Look below for lines that hold the string "transcriptional" and copy each one.

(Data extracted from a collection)
+ + + + + + +

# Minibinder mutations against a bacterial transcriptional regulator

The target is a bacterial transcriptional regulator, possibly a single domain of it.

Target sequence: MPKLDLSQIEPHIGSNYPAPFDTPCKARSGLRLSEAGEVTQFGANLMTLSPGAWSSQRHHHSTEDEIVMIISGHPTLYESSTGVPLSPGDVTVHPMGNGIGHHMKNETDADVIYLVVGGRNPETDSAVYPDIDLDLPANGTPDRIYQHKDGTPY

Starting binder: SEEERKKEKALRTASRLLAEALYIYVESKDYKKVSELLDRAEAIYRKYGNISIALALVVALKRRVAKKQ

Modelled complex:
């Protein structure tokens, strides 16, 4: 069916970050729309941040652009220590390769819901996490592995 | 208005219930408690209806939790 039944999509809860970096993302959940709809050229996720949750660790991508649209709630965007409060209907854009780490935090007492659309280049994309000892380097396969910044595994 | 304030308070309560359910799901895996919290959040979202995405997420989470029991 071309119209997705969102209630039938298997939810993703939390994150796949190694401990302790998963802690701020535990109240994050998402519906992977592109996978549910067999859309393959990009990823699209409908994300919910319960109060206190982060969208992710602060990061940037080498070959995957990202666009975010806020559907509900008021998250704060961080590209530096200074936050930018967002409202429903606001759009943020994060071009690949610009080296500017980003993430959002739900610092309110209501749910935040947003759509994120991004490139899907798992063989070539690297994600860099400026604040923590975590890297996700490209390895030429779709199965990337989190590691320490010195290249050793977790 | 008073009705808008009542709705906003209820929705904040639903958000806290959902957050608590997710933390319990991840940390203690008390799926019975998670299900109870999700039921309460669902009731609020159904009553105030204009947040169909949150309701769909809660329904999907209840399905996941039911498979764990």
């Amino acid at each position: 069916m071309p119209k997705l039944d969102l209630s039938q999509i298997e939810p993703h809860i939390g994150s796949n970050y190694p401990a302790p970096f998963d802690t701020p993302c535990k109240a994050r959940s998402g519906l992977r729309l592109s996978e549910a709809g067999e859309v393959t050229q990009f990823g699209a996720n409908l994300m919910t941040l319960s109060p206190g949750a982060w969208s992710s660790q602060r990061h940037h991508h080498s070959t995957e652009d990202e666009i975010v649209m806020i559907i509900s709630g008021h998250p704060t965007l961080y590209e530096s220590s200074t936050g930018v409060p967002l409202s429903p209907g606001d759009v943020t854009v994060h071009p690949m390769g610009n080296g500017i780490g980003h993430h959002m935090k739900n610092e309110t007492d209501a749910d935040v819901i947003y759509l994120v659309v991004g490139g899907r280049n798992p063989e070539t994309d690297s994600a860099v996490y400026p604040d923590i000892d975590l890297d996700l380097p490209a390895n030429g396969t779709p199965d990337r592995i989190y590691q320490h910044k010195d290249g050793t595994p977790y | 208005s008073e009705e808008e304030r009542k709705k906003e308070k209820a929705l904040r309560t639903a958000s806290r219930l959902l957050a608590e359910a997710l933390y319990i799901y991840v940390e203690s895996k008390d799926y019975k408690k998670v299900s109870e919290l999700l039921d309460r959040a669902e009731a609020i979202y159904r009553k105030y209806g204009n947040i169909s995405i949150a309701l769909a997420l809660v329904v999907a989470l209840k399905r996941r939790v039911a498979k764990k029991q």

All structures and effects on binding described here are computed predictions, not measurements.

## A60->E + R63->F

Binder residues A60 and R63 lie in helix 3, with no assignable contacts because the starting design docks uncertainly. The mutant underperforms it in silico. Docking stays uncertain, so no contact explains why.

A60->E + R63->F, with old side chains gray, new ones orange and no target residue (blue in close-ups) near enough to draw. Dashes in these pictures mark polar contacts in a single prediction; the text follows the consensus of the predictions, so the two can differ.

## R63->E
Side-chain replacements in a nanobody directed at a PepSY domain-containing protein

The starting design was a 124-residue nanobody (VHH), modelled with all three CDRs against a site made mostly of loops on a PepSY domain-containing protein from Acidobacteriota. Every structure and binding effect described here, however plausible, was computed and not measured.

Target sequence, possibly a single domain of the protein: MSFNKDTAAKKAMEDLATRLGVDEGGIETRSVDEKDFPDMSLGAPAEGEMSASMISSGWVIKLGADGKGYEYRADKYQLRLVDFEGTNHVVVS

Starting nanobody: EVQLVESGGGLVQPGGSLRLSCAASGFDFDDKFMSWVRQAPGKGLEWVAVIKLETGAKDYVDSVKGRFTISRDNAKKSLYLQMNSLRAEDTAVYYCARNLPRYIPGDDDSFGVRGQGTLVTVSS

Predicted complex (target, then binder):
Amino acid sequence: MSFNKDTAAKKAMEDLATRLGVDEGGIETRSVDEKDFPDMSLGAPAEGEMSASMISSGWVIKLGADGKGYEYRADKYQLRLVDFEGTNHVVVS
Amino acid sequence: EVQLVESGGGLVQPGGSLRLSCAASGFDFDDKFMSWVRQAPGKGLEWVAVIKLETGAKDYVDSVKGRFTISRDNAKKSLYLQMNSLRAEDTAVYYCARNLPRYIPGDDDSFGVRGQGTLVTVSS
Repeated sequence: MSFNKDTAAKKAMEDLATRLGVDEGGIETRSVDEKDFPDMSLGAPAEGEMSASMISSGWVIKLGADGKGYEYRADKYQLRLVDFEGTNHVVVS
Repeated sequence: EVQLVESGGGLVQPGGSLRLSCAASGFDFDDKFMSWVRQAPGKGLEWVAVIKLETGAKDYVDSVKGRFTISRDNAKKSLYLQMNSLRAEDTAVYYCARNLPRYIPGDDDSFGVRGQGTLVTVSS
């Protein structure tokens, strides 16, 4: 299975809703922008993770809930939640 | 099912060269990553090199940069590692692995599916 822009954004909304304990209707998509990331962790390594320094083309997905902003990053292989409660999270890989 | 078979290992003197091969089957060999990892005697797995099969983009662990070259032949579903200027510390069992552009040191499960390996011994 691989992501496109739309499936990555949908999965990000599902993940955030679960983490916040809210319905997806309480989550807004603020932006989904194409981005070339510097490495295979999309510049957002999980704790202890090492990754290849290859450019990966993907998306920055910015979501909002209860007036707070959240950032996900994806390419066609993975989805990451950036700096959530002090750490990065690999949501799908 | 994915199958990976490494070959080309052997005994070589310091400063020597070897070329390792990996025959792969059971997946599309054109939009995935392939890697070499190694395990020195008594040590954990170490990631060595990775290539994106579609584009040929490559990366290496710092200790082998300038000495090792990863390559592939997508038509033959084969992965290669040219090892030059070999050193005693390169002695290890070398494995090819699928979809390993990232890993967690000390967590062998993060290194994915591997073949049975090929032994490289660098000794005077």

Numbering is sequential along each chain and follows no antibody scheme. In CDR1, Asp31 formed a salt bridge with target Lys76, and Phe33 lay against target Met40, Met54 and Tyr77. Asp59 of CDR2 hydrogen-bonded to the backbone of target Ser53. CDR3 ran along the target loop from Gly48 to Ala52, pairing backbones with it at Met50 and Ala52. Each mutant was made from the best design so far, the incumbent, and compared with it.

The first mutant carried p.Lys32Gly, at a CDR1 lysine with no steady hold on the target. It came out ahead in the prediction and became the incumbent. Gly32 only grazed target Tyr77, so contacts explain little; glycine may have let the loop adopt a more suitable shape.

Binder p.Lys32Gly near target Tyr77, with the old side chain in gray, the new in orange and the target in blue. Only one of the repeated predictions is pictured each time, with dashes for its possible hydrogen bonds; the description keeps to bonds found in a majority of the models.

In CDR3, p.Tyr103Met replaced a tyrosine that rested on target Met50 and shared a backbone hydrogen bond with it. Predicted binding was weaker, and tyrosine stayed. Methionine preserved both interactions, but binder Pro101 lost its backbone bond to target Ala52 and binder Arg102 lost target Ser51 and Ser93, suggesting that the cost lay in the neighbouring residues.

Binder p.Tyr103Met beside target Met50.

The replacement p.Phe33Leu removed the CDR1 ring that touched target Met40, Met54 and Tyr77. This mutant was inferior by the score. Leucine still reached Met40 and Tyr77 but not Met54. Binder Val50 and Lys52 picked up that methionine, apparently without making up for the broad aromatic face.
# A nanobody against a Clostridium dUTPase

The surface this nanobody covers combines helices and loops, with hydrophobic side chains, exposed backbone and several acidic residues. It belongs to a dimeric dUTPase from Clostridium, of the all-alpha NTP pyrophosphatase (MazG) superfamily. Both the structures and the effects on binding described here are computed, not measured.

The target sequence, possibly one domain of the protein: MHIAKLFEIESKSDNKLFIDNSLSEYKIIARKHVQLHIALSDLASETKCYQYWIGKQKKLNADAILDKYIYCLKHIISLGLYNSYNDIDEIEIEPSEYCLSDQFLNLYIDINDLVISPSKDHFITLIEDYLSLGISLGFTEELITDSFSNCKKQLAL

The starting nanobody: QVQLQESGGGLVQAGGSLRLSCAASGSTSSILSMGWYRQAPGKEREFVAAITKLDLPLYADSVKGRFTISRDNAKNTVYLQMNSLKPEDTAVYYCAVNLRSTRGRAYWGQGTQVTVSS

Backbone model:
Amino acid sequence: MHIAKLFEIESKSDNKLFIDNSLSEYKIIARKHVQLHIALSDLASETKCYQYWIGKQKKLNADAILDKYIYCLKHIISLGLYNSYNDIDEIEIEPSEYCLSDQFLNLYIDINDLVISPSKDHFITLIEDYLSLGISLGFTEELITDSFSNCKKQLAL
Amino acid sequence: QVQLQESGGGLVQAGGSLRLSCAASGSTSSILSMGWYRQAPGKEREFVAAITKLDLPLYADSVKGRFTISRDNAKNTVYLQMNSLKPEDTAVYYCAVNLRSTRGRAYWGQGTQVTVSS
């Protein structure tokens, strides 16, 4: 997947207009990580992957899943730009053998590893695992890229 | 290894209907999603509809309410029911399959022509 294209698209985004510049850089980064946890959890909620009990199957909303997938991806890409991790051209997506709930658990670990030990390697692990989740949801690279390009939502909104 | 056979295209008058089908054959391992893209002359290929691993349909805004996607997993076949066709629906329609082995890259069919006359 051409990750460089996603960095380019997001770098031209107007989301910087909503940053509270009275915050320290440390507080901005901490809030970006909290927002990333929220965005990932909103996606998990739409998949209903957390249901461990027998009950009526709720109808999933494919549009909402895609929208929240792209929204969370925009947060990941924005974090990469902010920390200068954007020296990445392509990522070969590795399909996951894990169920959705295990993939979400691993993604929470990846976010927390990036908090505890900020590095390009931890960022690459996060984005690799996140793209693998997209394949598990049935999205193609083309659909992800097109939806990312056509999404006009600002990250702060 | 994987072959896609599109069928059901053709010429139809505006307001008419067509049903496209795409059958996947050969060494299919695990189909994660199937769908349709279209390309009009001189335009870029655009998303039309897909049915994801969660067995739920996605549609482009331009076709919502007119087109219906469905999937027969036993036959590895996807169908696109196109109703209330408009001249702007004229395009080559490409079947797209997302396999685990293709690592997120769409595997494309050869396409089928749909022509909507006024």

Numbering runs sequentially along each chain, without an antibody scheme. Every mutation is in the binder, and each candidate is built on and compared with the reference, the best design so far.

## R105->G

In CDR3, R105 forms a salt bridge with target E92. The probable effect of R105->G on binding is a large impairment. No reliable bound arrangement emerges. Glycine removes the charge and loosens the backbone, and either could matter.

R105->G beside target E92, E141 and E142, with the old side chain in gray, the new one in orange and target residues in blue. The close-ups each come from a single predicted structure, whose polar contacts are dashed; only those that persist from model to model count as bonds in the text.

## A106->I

+ + + + + + +

*EXERCISE RESULT*.
# Minibinder mutations against a bacterial transcriptional regulator
The target is a bacterial transcriptional regulator, possibly a single domain of it.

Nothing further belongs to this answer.